Une décision complexe qui soulève de nombreuses questions éthiques. Je me demande comment les soignants vont pouvoir accompagner les patients dans ce nouveau cadre.
C’est un débat difficile, mais nécessaire. Il faut trouver un équilibre entre le respect de la vie et la souffrance des patients.
Une décision forte du Sénat, même si le chemin législatif reste long. J’espère qu’un consensus se dégagera d’ici la fin des débats.
Cette réforme est un pas en avant pour le droit des malades en fin de vie. Pourquoi attendre encore pour permettre cette aide aux plus souffrants ?
Le Sénat fait preuve de pragmatisme en limitant l’accès à cette assistance médicale. J’espère que cela permettra d’éviter tout abus.
Oui, mais il faudra surveiller de près l’application de ces nouvelles règles. La dignité des patients doit rester au cœur des discussions.

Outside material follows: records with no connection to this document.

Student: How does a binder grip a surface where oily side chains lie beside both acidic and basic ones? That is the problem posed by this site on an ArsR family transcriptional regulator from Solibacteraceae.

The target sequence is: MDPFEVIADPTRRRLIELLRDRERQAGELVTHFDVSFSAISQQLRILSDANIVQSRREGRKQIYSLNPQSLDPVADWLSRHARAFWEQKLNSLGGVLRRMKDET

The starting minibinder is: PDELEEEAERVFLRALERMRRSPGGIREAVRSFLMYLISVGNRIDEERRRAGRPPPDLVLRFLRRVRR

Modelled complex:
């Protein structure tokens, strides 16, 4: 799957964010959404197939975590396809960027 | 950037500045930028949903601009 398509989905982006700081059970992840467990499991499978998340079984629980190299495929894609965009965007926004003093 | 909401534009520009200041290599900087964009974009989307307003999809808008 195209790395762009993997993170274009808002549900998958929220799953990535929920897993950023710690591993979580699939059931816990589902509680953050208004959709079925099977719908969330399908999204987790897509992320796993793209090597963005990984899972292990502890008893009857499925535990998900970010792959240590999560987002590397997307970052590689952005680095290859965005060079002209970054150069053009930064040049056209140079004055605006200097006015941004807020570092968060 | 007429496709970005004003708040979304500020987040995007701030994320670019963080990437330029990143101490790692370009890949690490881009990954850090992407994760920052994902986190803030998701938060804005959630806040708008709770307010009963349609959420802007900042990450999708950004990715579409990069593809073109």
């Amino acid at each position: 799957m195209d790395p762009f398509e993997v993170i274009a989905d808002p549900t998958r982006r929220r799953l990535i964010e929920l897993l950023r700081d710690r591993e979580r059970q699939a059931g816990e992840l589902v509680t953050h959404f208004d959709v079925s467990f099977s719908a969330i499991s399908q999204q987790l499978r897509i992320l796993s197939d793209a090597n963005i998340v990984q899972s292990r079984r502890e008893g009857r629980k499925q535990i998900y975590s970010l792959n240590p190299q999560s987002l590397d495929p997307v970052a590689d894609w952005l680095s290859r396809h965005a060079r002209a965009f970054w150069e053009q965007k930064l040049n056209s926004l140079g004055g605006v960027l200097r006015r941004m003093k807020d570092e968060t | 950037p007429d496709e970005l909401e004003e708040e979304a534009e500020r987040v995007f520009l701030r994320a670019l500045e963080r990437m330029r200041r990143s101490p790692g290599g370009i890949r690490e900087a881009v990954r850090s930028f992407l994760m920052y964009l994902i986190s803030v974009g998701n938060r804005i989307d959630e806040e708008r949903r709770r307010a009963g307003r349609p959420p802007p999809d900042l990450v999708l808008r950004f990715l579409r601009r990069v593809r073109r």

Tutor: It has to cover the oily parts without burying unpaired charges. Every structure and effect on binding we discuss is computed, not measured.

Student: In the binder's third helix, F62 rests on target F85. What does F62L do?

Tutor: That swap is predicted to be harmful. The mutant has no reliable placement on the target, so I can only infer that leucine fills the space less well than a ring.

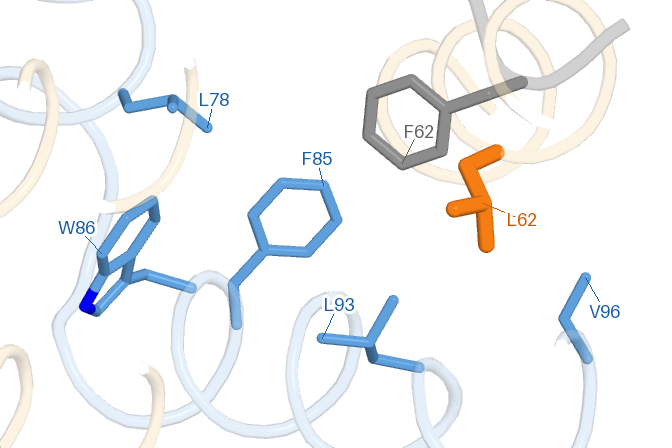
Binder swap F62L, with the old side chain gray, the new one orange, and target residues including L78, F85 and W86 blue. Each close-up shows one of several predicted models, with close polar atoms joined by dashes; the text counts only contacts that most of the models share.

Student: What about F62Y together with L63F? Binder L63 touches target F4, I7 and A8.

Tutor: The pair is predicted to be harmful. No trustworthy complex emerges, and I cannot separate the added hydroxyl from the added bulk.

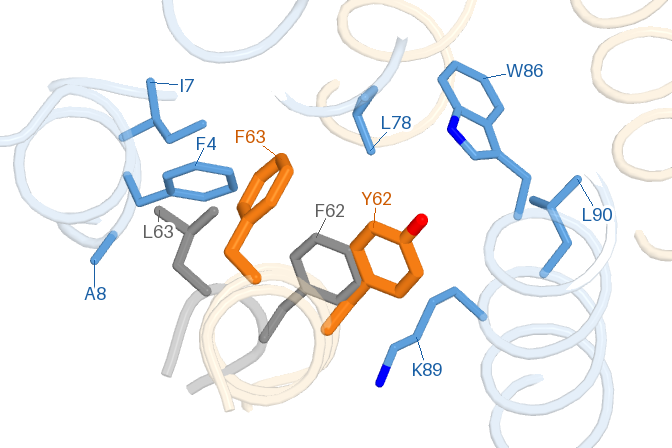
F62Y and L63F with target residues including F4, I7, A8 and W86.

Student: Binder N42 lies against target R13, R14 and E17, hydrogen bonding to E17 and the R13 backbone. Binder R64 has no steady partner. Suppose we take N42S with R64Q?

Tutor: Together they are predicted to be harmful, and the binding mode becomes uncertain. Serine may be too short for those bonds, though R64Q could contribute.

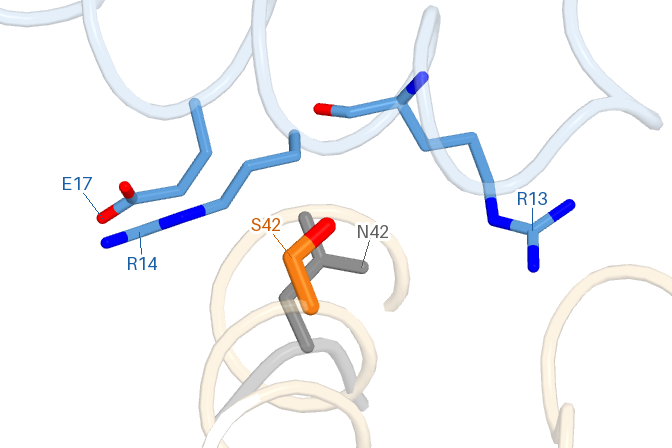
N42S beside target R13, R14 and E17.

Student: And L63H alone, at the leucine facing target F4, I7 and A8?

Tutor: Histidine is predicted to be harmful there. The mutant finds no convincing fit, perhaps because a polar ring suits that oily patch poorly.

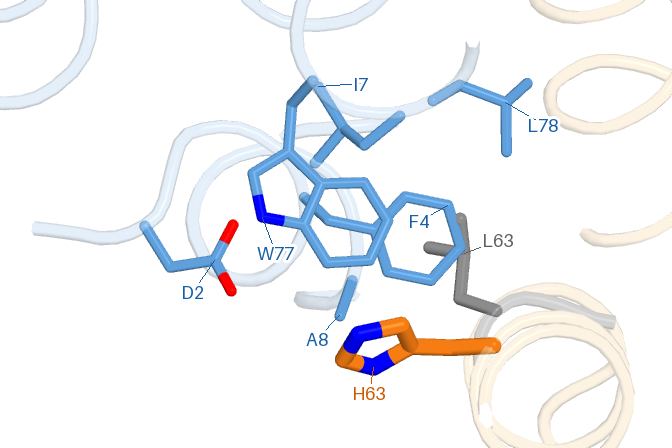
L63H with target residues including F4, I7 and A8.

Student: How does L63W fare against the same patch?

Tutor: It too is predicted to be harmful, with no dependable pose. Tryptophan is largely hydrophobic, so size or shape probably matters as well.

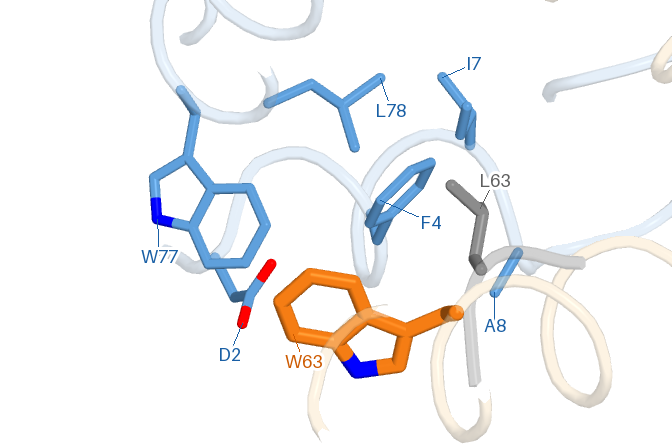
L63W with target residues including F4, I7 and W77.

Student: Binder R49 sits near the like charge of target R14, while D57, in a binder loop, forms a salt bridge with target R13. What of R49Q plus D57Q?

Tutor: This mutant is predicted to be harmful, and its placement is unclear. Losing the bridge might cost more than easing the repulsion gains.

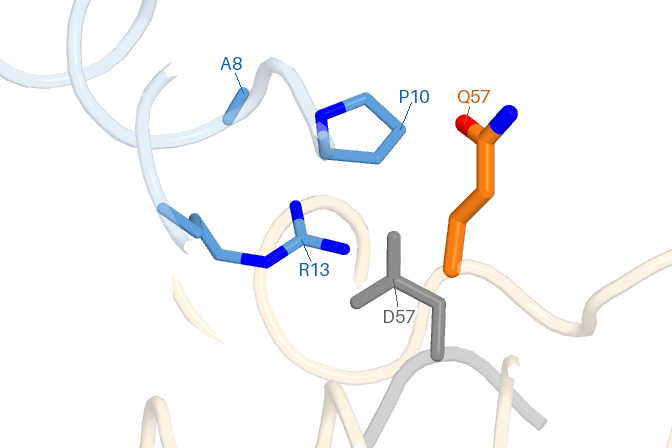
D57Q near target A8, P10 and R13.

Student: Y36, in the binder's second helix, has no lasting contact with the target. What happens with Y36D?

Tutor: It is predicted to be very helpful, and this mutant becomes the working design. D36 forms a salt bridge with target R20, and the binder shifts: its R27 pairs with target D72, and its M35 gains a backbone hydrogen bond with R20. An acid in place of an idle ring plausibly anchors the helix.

Les textes révisés devraient être examinés en séance dès janvier. Est-ce que le calendrier parlementaire actuellement chargé permettra un vrai débat ?
Le calendrier semble serré, mais il est crucial d’avoir un échange approfondi sur ce sujet.
La proposition de loi sur les soins palliatifs a également été amendée. Un effort supplémentaire pour améliorer l’accompagnement des patients.